In the example below, the Derived Node output is connected to a single subwoofer. It is linked to the nodes sending to the mid/high loudspeakers connected to outputs 1 and 2. The subwoofer receives a constant signal as the Spacemap Panner is panned between the Speaker Nodes. When the Panner is centered between outputs 1 and 2, they each receive -3 dB level, while the Derived Node (output 5) receives 0 dB. When the Panner is moved to the right, the levels change for outputs 1 and 2, while the level of output 5 remains unchanged.
Two Spacemaps Per Output
Each input channel can have two Spacemaps assigned. The level sent to each is adjusted with a slider, changing the percentage of the input signal sent to each Spacemap. The Spacemap with more than 50% selected is displayed. They both remain active unless 0% is selected for either Spacemap. This function adds another dimension of panning to Spacemap Systems. Below, the percentage is set with the horizontal blue/orange slider.

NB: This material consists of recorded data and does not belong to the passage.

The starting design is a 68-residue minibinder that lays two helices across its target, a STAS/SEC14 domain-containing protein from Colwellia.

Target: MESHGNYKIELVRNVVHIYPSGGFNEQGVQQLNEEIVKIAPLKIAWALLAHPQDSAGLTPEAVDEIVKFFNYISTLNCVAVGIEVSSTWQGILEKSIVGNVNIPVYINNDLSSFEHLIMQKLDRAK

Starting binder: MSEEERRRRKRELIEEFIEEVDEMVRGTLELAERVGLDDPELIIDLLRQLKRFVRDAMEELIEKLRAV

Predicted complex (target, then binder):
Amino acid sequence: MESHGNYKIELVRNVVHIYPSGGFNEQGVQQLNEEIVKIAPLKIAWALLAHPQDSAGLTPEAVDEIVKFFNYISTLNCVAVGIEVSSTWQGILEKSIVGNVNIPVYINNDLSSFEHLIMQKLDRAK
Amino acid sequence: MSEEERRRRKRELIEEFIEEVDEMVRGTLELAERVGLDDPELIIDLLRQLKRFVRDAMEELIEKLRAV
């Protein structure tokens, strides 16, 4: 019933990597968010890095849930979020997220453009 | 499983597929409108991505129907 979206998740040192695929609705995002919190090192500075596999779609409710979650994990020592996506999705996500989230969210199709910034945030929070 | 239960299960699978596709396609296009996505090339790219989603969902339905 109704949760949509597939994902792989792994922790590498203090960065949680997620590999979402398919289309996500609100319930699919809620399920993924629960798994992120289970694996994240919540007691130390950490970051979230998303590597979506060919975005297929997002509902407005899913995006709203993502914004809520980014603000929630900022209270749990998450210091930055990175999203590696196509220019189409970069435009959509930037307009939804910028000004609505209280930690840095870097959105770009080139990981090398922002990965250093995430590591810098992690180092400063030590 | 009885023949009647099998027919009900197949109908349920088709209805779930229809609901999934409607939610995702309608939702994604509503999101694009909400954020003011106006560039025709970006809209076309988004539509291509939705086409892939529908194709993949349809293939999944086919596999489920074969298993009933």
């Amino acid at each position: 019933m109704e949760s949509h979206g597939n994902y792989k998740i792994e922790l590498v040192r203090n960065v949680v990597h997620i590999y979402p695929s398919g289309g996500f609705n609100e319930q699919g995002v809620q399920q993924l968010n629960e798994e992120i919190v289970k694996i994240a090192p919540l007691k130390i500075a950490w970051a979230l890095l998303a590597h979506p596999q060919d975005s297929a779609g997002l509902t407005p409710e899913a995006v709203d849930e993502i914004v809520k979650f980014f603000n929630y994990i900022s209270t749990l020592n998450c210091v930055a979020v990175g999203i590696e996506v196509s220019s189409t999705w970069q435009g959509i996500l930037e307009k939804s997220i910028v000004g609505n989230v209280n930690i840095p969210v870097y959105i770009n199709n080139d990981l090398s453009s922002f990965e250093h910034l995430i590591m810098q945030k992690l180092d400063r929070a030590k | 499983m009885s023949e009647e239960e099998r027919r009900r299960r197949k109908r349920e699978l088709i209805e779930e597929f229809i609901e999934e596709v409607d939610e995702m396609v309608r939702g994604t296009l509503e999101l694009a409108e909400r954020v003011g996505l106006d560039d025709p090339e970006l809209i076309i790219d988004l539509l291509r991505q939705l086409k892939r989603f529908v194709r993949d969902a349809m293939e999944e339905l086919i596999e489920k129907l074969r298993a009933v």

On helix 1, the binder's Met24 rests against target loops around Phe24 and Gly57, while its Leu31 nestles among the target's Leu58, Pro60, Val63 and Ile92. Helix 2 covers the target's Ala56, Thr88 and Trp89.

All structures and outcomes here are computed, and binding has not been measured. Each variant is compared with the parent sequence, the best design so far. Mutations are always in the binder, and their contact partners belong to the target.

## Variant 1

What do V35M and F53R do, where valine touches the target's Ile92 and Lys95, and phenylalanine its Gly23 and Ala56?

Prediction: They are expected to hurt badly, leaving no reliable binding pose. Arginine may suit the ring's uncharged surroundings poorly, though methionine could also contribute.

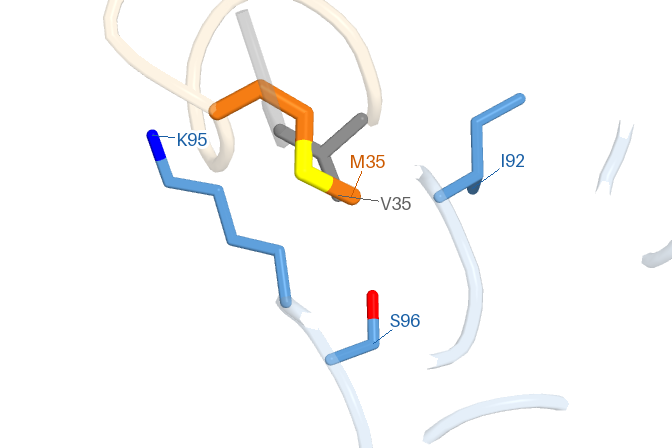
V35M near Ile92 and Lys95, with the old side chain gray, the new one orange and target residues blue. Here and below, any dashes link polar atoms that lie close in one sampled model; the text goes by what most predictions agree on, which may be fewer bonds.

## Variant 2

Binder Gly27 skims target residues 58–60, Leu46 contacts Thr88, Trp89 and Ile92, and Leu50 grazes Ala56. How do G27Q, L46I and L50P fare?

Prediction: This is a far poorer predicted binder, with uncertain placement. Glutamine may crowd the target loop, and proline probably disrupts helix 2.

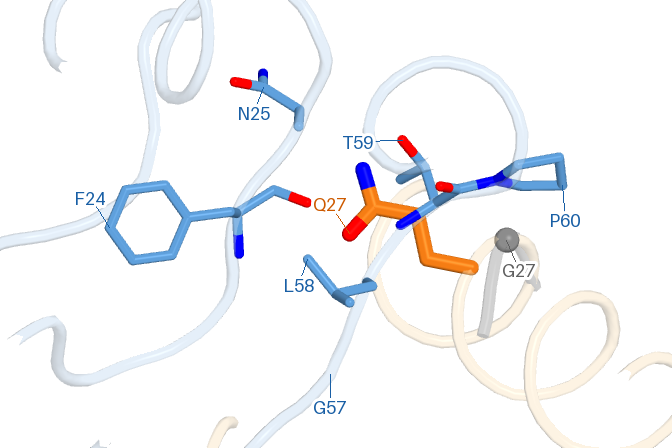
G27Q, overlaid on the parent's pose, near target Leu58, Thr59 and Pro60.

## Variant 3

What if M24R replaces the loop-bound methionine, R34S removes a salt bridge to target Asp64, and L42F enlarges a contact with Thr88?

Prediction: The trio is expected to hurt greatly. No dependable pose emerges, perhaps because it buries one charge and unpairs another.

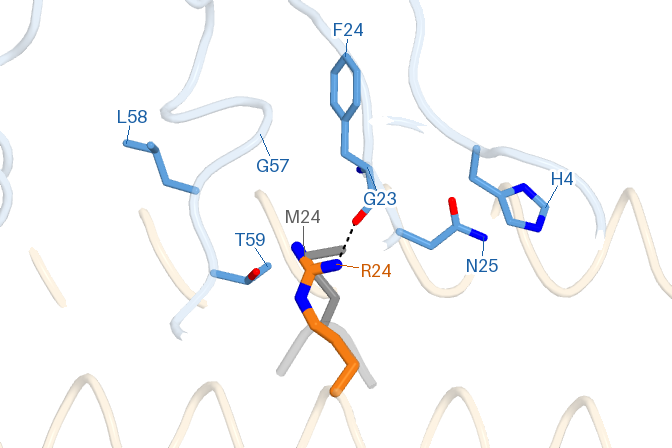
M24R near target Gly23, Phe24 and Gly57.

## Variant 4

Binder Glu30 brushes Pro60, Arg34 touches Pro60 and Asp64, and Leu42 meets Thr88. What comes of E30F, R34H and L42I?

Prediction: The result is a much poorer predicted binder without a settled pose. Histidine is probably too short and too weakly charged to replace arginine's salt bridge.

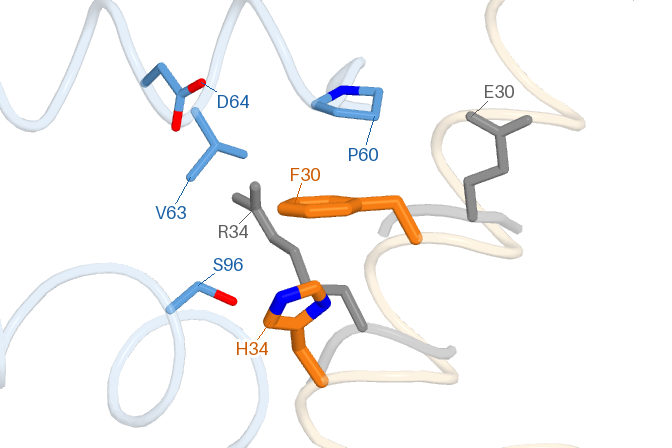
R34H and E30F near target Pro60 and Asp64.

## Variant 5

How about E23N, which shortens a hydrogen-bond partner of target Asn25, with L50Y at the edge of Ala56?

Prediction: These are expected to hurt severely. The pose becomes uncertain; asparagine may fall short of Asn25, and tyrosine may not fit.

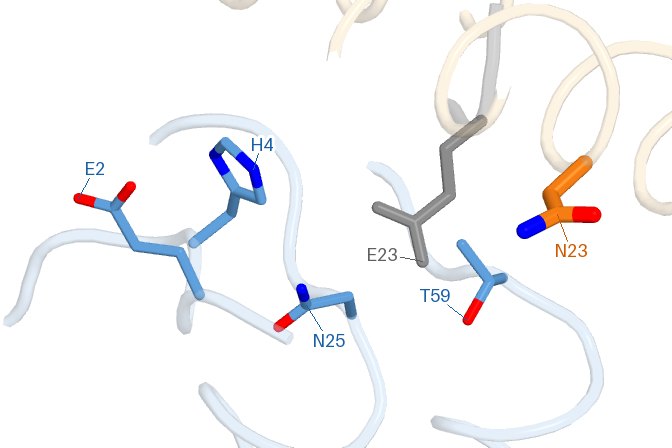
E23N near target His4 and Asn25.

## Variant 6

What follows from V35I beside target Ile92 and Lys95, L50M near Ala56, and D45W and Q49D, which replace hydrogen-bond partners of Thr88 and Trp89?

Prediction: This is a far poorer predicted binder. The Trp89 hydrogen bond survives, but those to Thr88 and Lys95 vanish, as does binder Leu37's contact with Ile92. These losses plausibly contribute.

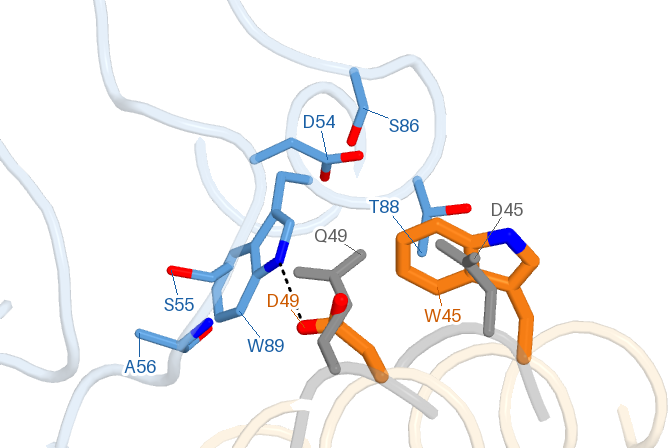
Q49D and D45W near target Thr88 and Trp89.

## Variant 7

Control of a sound source movement in 3 dimensions is accomplished using two different methods:
Method 1: Create a Spacemap with nodes representing surround/lateral loudspeaker positions around the edge of a Spacemap and overhead loudspeaker locations near the center of the Spacemap. Move the Spacemap Panner around the edges for lateral panning and towards the middle to move the sound vertically.
Example: 1o surround and 4 overhead loudspeakers represented logically in the Spacemap. The video below pans the input around the lateral positions at the edge of the Spacemap, then overhead by moving the Spacemap Panner towards the middle four nodes.
Method 2: Each channel in Spacemap Go can have two Spacemaps assigned. A percentage of the input signal can be sent to each Spacemap (0-100%), a cross-fade between the two. For example, a Spacemap could represent the lateral loudspeaker locations and another Spacemap could represent the ceiling loudspeaker locations.
Example: the first Spacemap has 10 lateral speaker nodes (outputs assigned from 1 to 10) and the second Spacemap has the 4 overhead speaker nodes (outputs assigned from 11 to 14). The video illustrates how the Spacemap cross-fade function changes the outputs combining these two Spacemaps. Observe the output levels changing at the top of the display.